* [WORK INSTRUCTIONS] From the entries that follow, reproduce exactly and only the lines from the line with "# Antibody Fv mutations against LSm3" to the line with "Folding the sequences", endpoints included.

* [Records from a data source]
**********
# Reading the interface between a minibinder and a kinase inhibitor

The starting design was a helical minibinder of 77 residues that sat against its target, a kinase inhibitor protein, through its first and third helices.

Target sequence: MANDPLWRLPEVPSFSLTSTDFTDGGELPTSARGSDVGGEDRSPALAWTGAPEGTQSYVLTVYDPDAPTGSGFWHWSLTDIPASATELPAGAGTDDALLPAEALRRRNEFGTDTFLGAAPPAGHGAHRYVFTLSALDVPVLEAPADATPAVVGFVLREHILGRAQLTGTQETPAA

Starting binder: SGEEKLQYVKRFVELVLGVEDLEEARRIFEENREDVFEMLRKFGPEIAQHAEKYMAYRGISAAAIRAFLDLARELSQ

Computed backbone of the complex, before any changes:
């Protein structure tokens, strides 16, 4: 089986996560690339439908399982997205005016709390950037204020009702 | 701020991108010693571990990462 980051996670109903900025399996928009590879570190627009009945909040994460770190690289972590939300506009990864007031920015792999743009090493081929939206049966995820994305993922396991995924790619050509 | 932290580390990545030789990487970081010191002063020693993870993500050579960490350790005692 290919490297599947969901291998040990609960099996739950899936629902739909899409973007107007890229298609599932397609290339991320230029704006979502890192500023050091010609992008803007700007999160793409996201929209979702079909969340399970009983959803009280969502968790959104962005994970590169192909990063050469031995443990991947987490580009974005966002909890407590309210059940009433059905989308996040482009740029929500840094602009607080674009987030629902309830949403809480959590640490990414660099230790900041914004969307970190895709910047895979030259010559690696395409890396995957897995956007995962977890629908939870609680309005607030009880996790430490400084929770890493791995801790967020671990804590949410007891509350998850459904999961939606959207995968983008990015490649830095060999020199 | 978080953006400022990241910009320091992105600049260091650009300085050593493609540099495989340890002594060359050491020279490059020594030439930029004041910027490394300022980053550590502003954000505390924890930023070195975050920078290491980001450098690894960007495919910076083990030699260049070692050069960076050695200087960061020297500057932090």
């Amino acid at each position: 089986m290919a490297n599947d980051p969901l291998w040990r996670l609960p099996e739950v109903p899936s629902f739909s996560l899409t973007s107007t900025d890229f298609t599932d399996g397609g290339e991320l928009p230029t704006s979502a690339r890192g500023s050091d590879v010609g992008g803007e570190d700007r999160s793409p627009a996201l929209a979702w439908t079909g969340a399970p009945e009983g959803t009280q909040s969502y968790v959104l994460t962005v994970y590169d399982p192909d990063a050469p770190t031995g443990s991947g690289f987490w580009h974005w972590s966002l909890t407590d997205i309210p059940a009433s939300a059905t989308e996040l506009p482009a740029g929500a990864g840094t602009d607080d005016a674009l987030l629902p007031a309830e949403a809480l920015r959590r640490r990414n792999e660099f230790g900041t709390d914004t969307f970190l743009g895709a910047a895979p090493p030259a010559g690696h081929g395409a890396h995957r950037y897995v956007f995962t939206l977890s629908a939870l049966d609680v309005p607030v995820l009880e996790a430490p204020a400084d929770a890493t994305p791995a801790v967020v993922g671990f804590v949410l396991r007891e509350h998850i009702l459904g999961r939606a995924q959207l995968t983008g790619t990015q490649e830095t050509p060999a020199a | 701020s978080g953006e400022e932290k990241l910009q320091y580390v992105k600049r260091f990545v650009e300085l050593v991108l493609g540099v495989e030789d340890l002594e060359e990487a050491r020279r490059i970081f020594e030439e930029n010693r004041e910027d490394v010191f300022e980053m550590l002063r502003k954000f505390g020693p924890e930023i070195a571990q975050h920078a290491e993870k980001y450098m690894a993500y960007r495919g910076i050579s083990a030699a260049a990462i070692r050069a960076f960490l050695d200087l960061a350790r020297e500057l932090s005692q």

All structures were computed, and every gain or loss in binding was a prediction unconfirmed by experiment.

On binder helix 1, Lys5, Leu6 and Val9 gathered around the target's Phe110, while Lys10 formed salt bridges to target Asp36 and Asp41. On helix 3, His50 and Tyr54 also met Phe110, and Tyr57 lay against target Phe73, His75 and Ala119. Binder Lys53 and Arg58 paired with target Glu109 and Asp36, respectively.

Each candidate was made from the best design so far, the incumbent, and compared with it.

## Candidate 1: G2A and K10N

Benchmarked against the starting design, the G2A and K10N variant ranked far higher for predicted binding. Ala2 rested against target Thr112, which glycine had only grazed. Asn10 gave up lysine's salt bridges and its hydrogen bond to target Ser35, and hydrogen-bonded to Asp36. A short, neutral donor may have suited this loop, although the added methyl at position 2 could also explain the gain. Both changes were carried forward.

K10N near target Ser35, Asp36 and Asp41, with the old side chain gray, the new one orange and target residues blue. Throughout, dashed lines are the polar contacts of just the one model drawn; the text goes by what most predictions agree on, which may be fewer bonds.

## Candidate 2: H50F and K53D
**********
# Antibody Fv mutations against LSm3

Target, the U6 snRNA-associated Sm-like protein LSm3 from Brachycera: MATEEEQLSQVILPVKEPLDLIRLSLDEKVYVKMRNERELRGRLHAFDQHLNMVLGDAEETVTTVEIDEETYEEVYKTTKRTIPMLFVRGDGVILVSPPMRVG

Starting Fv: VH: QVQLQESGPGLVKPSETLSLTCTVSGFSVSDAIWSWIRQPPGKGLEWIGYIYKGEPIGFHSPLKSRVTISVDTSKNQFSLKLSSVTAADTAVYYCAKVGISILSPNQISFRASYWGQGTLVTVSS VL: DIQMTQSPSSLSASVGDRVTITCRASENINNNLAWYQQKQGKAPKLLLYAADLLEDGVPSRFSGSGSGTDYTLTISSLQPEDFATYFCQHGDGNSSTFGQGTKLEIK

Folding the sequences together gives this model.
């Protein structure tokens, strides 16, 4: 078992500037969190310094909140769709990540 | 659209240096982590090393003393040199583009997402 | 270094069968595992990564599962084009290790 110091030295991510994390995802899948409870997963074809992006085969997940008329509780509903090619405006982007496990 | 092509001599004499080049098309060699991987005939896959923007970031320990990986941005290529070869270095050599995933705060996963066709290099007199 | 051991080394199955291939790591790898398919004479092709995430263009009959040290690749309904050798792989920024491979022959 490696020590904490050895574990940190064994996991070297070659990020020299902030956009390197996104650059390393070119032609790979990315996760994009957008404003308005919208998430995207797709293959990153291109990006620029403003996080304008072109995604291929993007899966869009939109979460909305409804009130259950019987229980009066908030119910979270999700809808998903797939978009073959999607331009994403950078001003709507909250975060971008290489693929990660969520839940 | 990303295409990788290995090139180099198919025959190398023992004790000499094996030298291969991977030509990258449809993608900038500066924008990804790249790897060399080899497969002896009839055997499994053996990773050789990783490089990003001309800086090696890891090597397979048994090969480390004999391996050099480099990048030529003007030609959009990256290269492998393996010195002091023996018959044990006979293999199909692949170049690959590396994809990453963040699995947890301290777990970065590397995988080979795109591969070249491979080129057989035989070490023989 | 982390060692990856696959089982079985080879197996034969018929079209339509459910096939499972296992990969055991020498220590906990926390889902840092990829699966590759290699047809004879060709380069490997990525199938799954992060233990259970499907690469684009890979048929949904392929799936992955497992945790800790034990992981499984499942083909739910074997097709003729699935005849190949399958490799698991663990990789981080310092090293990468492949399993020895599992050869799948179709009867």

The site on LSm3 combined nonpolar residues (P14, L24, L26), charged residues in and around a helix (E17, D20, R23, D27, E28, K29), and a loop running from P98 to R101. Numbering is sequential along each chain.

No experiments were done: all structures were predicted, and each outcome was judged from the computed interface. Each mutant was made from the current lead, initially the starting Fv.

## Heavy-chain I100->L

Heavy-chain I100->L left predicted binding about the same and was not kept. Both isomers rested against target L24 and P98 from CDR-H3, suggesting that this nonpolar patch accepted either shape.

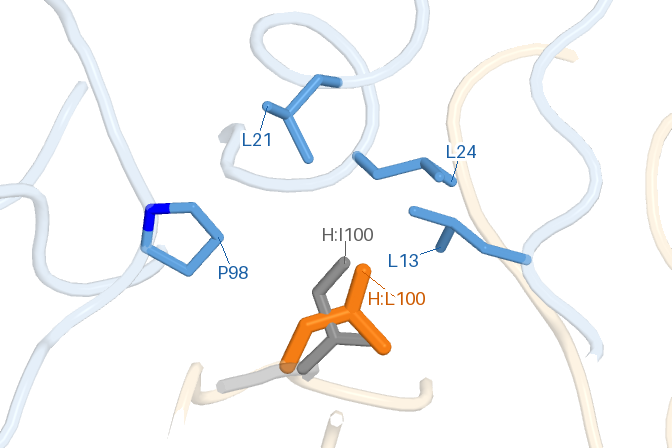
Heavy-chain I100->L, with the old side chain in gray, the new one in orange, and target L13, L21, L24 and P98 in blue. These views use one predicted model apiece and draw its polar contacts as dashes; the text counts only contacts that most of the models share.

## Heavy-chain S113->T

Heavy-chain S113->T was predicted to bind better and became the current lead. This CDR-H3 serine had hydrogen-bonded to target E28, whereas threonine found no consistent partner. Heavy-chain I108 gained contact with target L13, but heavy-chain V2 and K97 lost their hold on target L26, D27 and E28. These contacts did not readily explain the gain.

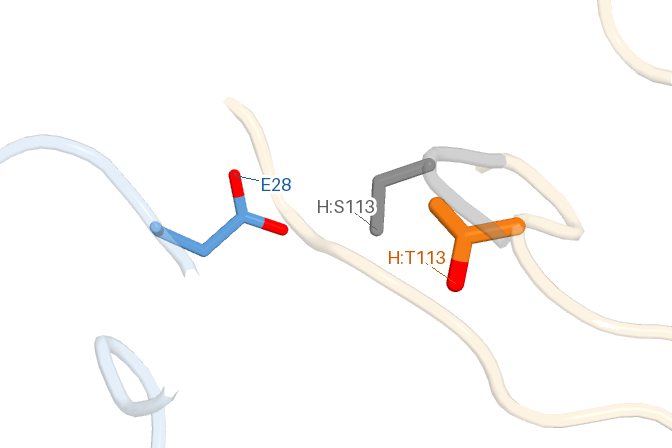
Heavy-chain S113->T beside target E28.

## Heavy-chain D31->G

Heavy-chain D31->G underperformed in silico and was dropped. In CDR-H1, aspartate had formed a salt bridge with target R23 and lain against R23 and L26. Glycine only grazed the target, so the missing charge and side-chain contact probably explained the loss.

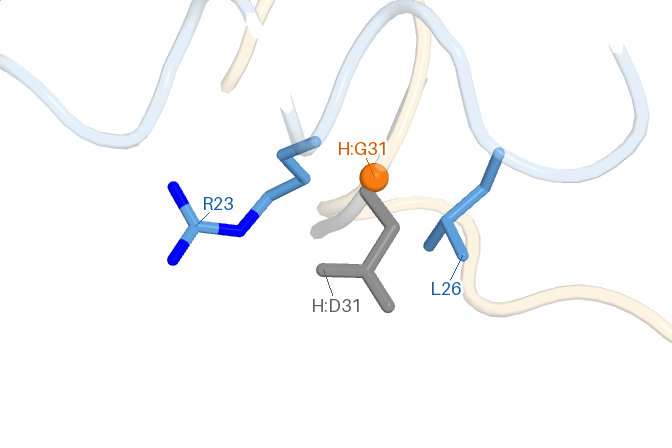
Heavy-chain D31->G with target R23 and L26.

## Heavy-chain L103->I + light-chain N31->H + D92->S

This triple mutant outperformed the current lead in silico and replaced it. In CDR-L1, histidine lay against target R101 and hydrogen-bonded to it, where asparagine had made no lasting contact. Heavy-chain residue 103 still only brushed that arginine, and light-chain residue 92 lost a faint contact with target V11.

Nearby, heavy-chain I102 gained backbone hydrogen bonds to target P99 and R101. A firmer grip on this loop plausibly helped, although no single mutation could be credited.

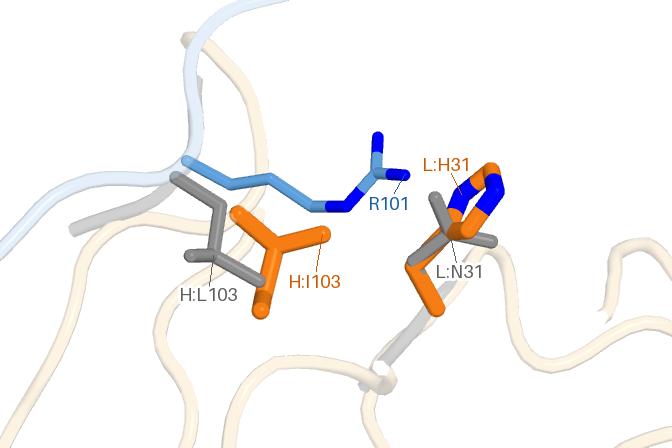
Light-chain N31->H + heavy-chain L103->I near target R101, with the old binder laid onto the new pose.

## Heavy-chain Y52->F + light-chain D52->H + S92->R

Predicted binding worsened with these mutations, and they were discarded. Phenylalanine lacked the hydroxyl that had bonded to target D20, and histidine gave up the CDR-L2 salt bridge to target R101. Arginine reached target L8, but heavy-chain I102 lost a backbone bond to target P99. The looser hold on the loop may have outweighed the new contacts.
**********
* [FINISHED TASK]
# Antibody Fv mutations against LSm3

Target, the U6 snRNA-associated Sm-like protein LSm3 from Brachycera: MATEEEQLSQVILPVKEPLDLIRLSLDEKVYVKMRNERELRGRLHAFDQHLNMVLGDAEETVTTVEIDEETYEEVYKTTKRTIPMLFVRGDGVILVSPPMRVG

Starting Fv: VH: QVQLQESGPGLVKPSETLSLTCTVSGFSVSDAIWSWIRQPPGKGLEWIGYIYKGEPIGFHSPLKSRVTISVDTSKNQFSLKLSSVTAADTAVYYCAKVGISILSPNQISFRASYWGQGTLVTVSS VL: DIQMTQSPSSLSASVGDRVTITCRASENINNNLAWYQQKQGKAPKLLLYAADLLEDGVPSRFSGSGSGTDYTLTISSLQPEDFATYFCQHGDGNSSTFGQGTKLEIK

Folding the sequences together gives this model.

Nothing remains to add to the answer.